Recipe for making maidenhair fern (capillaire) syrup, sirop capillaire, at home.
Sirop Capillaire is an infusion of maidenhair fern syrup and orange-flower water, used for flavoring cocktails. As Escoffier did not include a recipe in Guide Culinaire, this is based on others, notably those of Jerry Thomas.
True capillaire syrup was initially made in the 1700s with maidenhair fern. But over the years, some thought the flavor detracted from their beverages and eventually settled on a sugar syrup simply flavored with orange (curaçao or orange-flower water).
This syrup is used in the recipe for Bavaroise (Escoffier, 4995).
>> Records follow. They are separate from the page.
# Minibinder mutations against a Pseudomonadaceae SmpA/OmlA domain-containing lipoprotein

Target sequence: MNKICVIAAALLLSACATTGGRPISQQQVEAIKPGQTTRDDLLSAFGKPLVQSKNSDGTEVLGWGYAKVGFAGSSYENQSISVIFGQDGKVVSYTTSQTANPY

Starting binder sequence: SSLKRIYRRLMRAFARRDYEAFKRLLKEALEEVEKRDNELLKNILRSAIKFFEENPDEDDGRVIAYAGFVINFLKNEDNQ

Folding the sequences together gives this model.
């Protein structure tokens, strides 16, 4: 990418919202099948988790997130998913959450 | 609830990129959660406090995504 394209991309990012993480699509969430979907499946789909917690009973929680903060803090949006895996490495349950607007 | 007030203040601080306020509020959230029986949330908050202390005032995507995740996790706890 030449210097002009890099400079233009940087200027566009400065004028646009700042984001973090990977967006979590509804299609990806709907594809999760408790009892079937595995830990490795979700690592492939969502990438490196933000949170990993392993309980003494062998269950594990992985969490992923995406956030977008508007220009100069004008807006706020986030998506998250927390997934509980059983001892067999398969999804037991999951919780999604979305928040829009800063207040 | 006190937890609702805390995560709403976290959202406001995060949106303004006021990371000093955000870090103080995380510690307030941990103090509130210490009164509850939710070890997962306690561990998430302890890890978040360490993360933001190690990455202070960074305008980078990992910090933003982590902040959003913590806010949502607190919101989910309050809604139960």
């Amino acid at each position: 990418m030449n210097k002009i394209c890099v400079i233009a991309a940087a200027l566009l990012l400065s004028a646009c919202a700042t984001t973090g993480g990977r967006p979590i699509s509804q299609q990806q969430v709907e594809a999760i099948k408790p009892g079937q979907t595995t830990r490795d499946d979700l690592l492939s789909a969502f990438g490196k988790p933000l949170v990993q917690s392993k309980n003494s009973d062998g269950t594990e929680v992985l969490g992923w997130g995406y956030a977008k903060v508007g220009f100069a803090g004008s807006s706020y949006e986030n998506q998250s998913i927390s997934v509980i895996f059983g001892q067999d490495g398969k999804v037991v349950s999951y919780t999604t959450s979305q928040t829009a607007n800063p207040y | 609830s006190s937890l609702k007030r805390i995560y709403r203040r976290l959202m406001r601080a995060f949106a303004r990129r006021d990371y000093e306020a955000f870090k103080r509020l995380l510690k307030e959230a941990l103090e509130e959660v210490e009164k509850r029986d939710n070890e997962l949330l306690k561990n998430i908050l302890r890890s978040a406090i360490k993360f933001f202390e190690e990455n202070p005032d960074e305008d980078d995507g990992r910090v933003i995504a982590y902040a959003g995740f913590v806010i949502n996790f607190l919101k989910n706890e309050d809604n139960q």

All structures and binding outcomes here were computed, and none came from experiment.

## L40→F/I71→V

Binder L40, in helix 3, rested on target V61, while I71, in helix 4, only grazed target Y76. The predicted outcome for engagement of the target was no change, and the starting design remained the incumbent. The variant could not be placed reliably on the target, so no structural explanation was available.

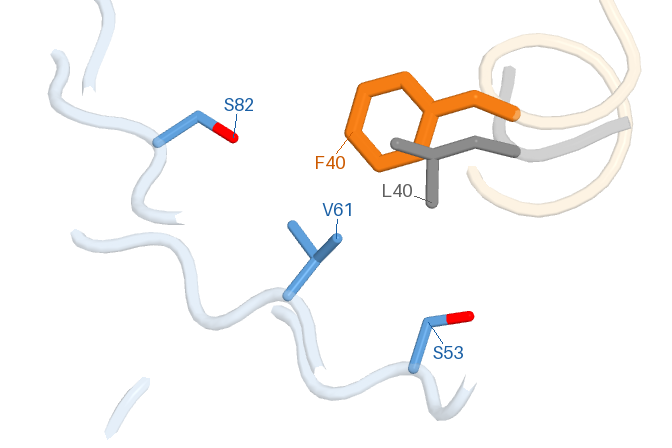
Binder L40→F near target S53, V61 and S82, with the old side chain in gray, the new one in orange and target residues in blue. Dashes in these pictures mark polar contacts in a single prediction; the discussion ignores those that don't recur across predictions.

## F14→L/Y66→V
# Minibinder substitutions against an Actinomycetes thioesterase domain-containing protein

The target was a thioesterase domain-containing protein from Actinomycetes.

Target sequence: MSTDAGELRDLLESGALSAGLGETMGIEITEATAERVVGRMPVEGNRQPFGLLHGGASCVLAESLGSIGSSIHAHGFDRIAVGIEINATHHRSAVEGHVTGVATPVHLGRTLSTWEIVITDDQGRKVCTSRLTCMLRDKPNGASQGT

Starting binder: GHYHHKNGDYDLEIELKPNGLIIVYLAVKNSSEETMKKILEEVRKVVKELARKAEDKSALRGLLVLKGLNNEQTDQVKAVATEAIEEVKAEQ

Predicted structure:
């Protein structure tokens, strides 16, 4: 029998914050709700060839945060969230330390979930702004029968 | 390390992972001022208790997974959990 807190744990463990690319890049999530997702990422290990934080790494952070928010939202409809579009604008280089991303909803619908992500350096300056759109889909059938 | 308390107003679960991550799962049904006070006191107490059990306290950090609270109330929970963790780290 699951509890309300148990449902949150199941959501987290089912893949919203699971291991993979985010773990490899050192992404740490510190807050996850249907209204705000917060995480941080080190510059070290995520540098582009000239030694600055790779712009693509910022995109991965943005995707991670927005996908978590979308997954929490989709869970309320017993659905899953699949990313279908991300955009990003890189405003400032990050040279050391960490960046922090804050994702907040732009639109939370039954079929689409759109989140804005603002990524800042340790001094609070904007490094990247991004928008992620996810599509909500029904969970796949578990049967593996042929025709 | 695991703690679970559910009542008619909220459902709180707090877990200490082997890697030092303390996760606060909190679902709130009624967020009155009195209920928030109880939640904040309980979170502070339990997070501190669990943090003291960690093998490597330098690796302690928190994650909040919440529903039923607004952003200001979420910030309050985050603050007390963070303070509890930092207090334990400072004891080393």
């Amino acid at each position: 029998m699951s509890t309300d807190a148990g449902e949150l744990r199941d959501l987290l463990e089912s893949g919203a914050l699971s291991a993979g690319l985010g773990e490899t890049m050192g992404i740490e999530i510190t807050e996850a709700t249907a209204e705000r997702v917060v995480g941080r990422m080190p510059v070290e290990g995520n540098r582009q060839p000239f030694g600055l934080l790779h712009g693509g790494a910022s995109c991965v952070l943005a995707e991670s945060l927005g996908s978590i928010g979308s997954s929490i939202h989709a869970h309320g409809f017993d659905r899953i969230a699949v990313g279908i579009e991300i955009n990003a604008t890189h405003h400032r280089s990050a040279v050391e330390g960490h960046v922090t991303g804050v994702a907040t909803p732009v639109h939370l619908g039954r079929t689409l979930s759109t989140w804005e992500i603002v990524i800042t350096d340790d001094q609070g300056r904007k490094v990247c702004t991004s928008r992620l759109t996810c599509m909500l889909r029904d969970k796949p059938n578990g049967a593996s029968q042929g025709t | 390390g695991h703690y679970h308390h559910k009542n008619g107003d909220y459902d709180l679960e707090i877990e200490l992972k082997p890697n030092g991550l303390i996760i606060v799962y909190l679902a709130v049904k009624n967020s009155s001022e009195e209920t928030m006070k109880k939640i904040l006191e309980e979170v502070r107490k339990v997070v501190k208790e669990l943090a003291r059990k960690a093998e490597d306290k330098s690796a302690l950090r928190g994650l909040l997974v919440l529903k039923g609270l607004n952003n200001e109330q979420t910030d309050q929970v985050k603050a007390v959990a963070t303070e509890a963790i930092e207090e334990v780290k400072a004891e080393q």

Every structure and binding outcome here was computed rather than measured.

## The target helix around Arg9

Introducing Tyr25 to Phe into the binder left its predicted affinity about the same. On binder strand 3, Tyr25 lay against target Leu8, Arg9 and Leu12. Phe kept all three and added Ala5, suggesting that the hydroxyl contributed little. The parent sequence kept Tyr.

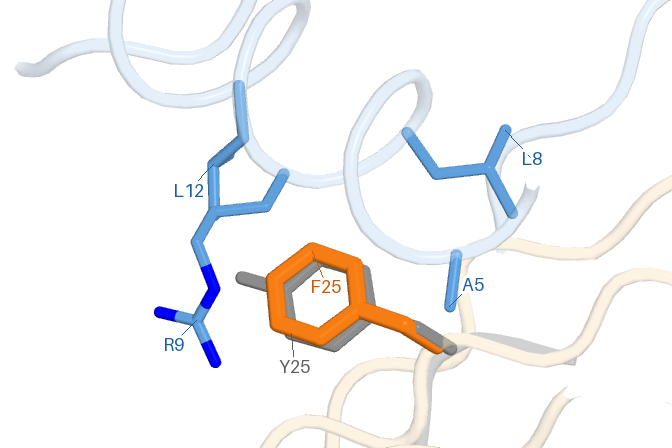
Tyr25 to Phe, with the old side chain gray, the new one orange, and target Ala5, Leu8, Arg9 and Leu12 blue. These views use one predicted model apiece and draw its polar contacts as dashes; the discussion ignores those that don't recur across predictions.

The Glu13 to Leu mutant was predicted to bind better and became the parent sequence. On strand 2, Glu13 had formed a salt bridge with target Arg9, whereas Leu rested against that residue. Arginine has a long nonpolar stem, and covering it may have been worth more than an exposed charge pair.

Mise en place for sirop capillaire.
Start with 28 grams of fresh maidenhair fern leaves, adiantum pedatum (add-ee-ANN-tum puh-DAY-tum), rinsed well in cold water. Use organic or culinary-grade if you can find it. The last thing you want to ingest is a delicious, but pesticide-laced, cocktail… Place in a large bowl.
Combine 1000g water with 500g granulated sugar and bring to a boil until the solids are dissolved.
Clarified syrups
Pre-20th century recipes call for loaf-sugar, then clarifying with egg whites. This was to bring out any impurities from the unrefined sugar. With today’s bleached and refined granulated sugars, the clarification step is un-needed. Unless your syrup turns out cloudy.Then you could clarify with egg-whites if you really wanted. Stir in a couple of egg whites, boil, then skim the scum off the top. Strain.
Pour the syrup over the fern leaves and infuse until the syrup cools to room temperature. Strain. Then add 10g (or to taste) of orange-flower water.
Strain again through a funnel into a 750mL glass bottle. (I save my Champagne bottles expressly for syrups!) Cap and refrigerate for future use.
Ingredients
1000g water
500g granulated sugar
28g fresh maidenhair fern leaves
10g orange-flower water
From the Books
346. Sirop Capillaire. (Maidenhair Syrup.)
1 lb. of maidenhair herb.
5 1/2 gallons of boiling water.Macerate till cold; strain without pressing, so as to get 5 gallons; take the whites of 3 eggs beaten to froth, and mix them with the infusion; keep back a quart of the liquid; then dissolve and boil in the above 80 lbs. of sugar by a good heat; when the scum rises, put in a little from the quart of cold liquid, and this will make the scum settle; let it raise and settle 3 times; then skim, and when perfectly clear add 1/2 a pint of orange-flower water; then boil once up again and strain.
“This beverage ought always to be made with boiling water, and allowed to concoct and cool for a day or two before it is put on the table. In this way, the materials get more intensely amalgamated than cold water and cold whiskey ever get.”
65. Capillaire. — Put a wine-glass of Curaçoa into a pint of clarified syrup, shake them well together, and pour it into the proper sized bottles. A tea-spoonful in a glass of fair water makes a pleasant eau sucré…
66. Another recipe for making Capillaire. — To one gallon of water add twenty-eight pounds of loaf-sugar; put both over the fire to simmer; when milk-warm add the whites of four or five eggs, well beaten; as these simmer with the syrup, skim it well; then pour it off, and flavor it with orange flower water or bitter almonds, whichever you prefer.
– Thomas. How to mix drinks, 1865
Sources:
Le Grand d’Aussy. Histoire de la vie privée des François, 1782.
Jerry Thomas. How to mix drinks, 1865.